Collection entries
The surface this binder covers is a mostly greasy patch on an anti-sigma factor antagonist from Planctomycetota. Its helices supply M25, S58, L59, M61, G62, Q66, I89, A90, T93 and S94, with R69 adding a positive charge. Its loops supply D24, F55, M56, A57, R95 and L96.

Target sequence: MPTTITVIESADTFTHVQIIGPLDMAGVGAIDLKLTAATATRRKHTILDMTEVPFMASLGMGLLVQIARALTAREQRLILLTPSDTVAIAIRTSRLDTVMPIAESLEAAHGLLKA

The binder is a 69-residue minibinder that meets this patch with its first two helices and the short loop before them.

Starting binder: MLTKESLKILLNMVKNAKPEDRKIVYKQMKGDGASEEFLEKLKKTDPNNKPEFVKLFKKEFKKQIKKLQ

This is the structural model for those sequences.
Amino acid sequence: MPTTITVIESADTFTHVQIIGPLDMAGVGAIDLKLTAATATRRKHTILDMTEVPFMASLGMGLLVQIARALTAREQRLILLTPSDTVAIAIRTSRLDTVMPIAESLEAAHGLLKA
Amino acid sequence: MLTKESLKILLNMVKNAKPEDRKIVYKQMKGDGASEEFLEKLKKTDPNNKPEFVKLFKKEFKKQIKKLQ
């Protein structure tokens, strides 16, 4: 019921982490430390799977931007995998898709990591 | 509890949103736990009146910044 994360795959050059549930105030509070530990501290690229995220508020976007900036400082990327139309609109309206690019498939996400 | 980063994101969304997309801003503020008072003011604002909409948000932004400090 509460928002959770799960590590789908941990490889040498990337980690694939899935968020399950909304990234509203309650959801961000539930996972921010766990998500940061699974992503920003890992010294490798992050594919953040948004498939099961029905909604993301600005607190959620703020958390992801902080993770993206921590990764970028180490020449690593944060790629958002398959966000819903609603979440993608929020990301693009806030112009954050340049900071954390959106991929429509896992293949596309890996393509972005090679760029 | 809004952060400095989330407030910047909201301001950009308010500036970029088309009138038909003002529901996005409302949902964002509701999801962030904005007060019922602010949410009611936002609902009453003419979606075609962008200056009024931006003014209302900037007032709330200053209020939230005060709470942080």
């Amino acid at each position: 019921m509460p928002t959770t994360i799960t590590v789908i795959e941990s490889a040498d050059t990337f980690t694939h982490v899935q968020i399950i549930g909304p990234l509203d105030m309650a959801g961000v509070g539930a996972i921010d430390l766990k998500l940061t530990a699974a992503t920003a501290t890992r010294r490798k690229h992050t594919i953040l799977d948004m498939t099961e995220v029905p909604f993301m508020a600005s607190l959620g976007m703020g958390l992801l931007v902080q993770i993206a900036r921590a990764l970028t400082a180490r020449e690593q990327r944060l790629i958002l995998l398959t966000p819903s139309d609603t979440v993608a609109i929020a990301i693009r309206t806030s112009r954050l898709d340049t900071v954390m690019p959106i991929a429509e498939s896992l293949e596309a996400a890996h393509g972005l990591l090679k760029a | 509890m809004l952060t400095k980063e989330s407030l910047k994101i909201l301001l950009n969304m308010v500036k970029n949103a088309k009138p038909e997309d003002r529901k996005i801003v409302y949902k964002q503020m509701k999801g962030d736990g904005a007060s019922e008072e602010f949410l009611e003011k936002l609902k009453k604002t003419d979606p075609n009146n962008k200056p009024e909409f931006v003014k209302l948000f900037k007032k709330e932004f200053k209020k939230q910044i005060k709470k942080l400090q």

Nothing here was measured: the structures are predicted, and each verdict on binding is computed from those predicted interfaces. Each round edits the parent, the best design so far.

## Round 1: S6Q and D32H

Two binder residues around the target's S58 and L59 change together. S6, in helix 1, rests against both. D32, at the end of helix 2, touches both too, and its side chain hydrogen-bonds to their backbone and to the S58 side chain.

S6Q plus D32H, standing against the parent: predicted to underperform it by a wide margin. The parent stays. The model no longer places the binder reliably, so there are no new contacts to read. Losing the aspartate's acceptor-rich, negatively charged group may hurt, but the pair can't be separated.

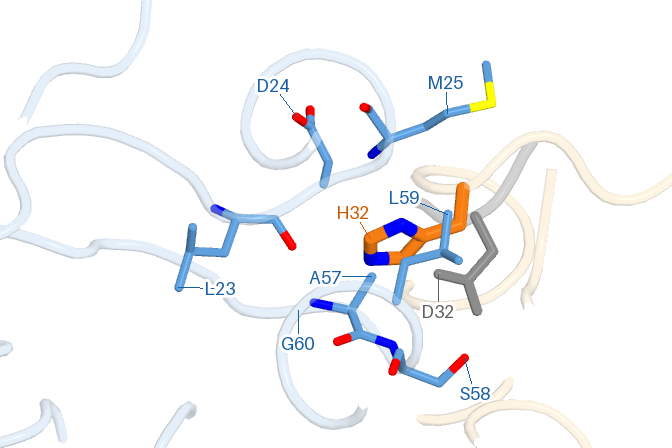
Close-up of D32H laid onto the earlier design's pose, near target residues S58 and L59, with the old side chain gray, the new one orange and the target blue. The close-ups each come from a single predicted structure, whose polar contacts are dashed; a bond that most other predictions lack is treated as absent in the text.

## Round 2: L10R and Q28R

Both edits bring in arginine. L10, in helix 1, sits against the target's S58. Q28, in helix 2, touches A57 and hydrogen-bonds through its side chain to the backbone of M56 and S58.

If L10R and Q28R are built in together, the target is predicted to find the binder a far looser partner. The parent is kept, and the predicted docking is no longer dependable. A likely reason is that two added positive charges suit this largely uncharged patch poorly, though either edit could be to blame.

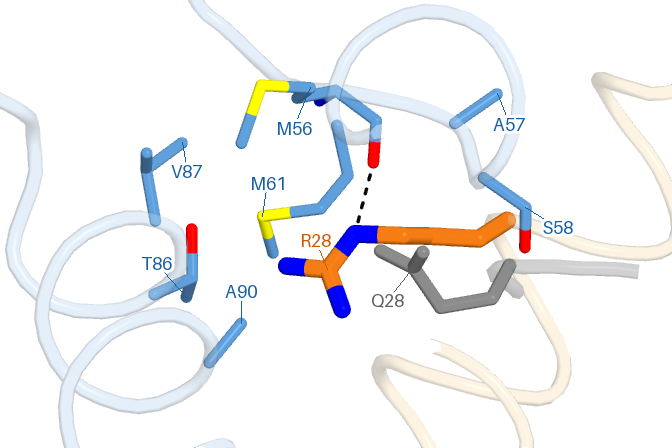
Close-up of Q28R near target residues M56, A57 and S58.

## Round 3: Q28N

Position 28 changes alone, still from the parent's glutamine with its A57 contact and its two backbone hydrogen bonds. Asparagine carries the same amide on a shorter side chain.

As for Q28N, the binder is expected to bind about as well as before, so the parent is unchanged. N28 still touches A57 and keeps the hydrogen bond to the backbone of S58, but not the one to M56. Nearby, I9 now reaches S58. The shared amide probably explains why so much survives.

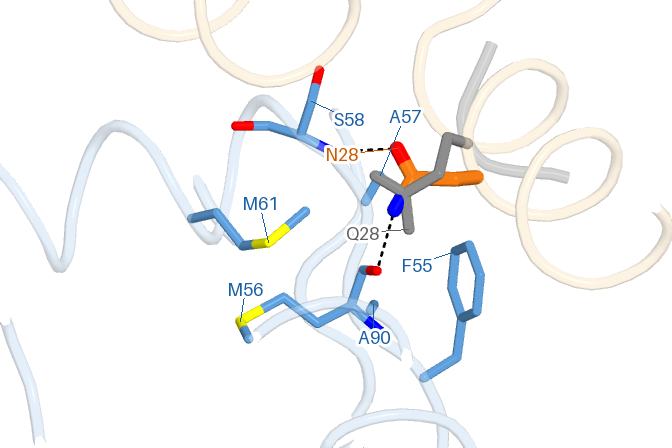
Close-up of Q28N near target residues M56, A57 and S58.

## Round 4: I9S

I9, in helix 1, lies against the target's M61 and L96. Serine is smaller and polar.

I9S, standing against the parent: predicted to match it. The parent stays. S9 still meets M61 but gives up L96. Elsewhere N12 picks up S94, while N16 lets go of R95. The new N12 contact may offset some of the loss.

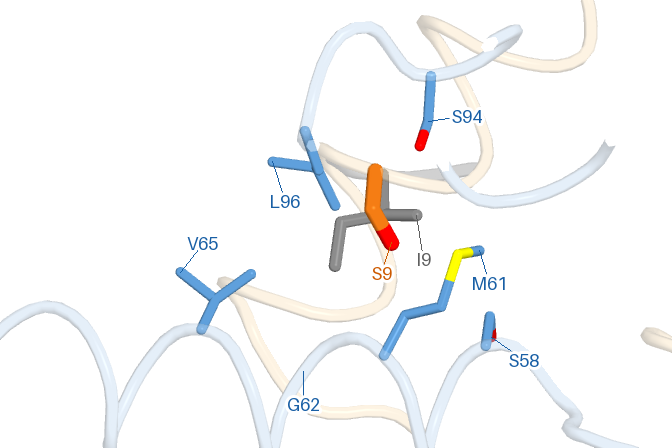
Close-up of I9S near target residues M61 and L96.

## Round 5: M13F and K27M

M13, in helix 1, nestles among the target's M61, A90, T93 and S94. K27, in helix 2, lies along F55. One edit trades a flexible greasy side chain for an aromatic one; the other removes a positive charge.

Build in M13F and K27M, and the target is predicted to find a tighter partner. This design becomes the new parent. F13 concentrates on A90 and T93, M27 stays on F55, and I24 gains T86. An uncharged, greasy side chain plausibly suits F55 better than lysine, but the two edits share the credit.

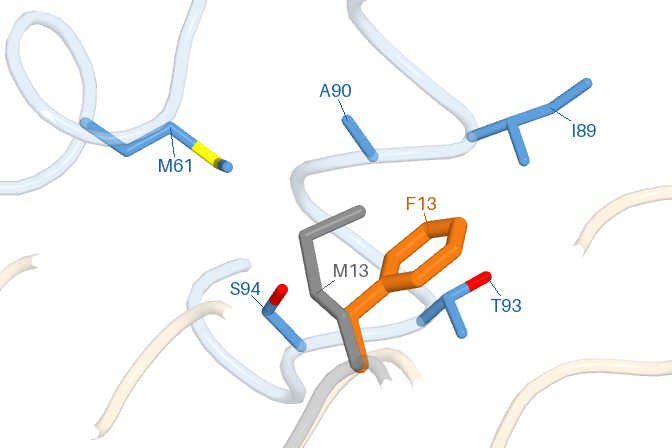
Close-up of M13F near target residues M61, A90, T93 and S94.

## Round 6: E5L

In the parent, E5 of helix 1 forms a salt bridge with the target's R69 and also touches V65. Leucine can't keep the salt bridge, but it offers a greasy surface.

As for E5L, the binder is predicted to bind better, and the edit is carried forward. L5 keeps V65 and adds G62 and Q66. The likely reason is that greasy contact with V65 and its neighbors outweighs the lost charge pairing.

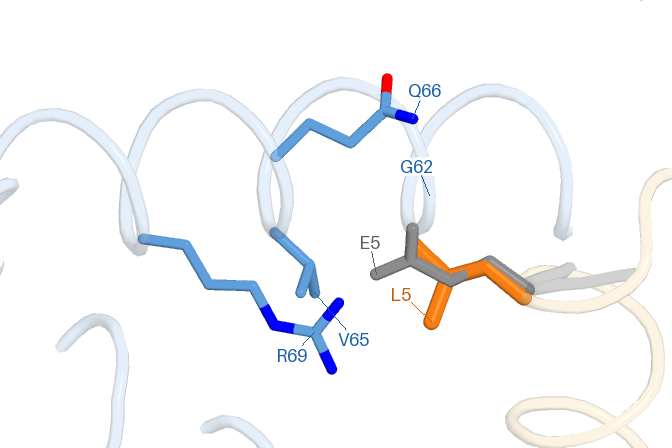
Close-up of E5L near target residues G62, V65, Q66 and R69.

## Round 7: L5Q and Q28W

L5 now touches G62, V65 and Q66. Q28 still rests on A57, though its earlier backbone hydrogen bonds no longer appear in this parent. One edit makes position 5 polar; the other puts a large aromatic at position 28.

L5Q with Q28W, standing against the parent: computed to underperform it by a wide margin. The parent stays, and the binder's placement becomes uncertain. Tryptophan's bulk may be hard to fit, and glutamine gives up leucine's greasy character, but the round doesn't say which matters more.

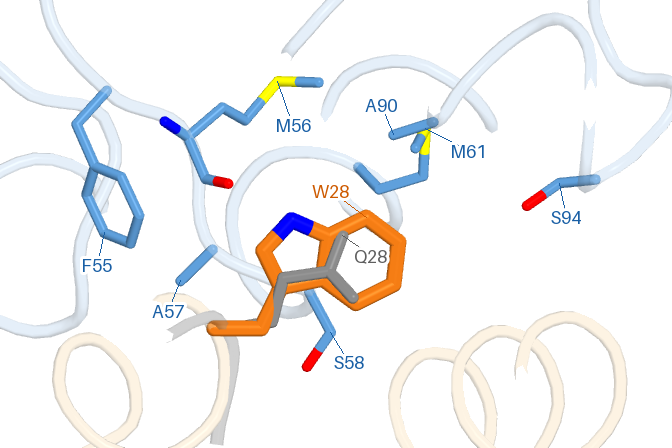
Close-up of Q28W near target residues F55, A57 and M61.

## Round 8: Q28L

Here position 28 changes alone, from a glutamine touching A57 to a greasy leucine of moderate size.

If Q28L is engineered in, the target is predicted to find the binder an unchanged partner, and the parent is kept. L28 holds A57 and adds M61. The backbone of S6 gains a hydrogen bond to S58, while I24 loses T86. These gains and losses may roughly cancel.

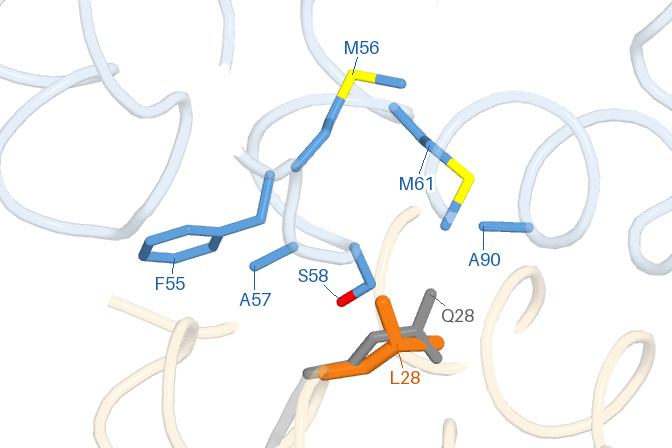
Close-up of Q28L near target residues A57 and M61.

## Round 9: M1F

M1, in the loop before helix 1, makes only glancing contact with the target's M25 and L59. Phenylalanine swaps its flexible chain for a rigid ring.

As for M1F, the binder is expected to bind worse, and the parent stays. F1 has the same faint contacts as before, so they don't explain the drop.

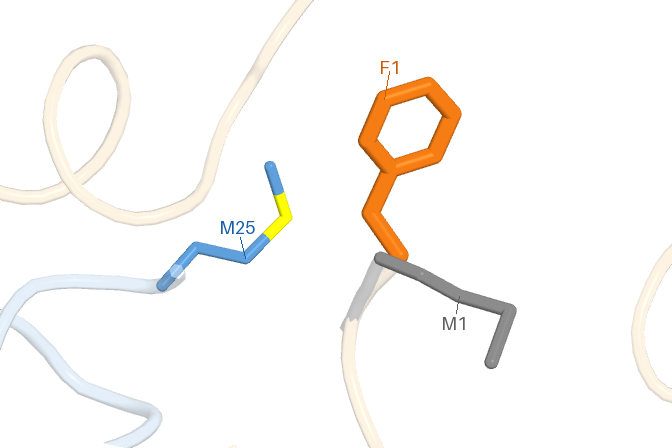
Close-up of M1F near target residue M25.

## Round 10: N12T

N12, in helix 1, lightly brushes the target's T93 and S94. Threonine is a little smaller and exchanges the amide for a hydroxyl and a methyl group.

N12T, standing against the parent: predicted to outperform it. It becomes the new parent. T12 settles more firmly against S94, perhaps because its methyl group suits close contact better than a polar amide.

* **TASK REQUIREMENTS**
Copy down every line of the entries containing the word "flexible".

* **ANSWER BOX**
M13, in helix 1, nestles among the target's M61, A90, T93 and S94. K27, in helix 2, lies along F55. One edit trades a flexible greasy side chain for an aromatic one; the other removes a positive charge.
M1, in the loop before helix 1, makes only glancing contact with the target's M25 and L59. Phenylalanine swaps its flexible chain for a rigid ring.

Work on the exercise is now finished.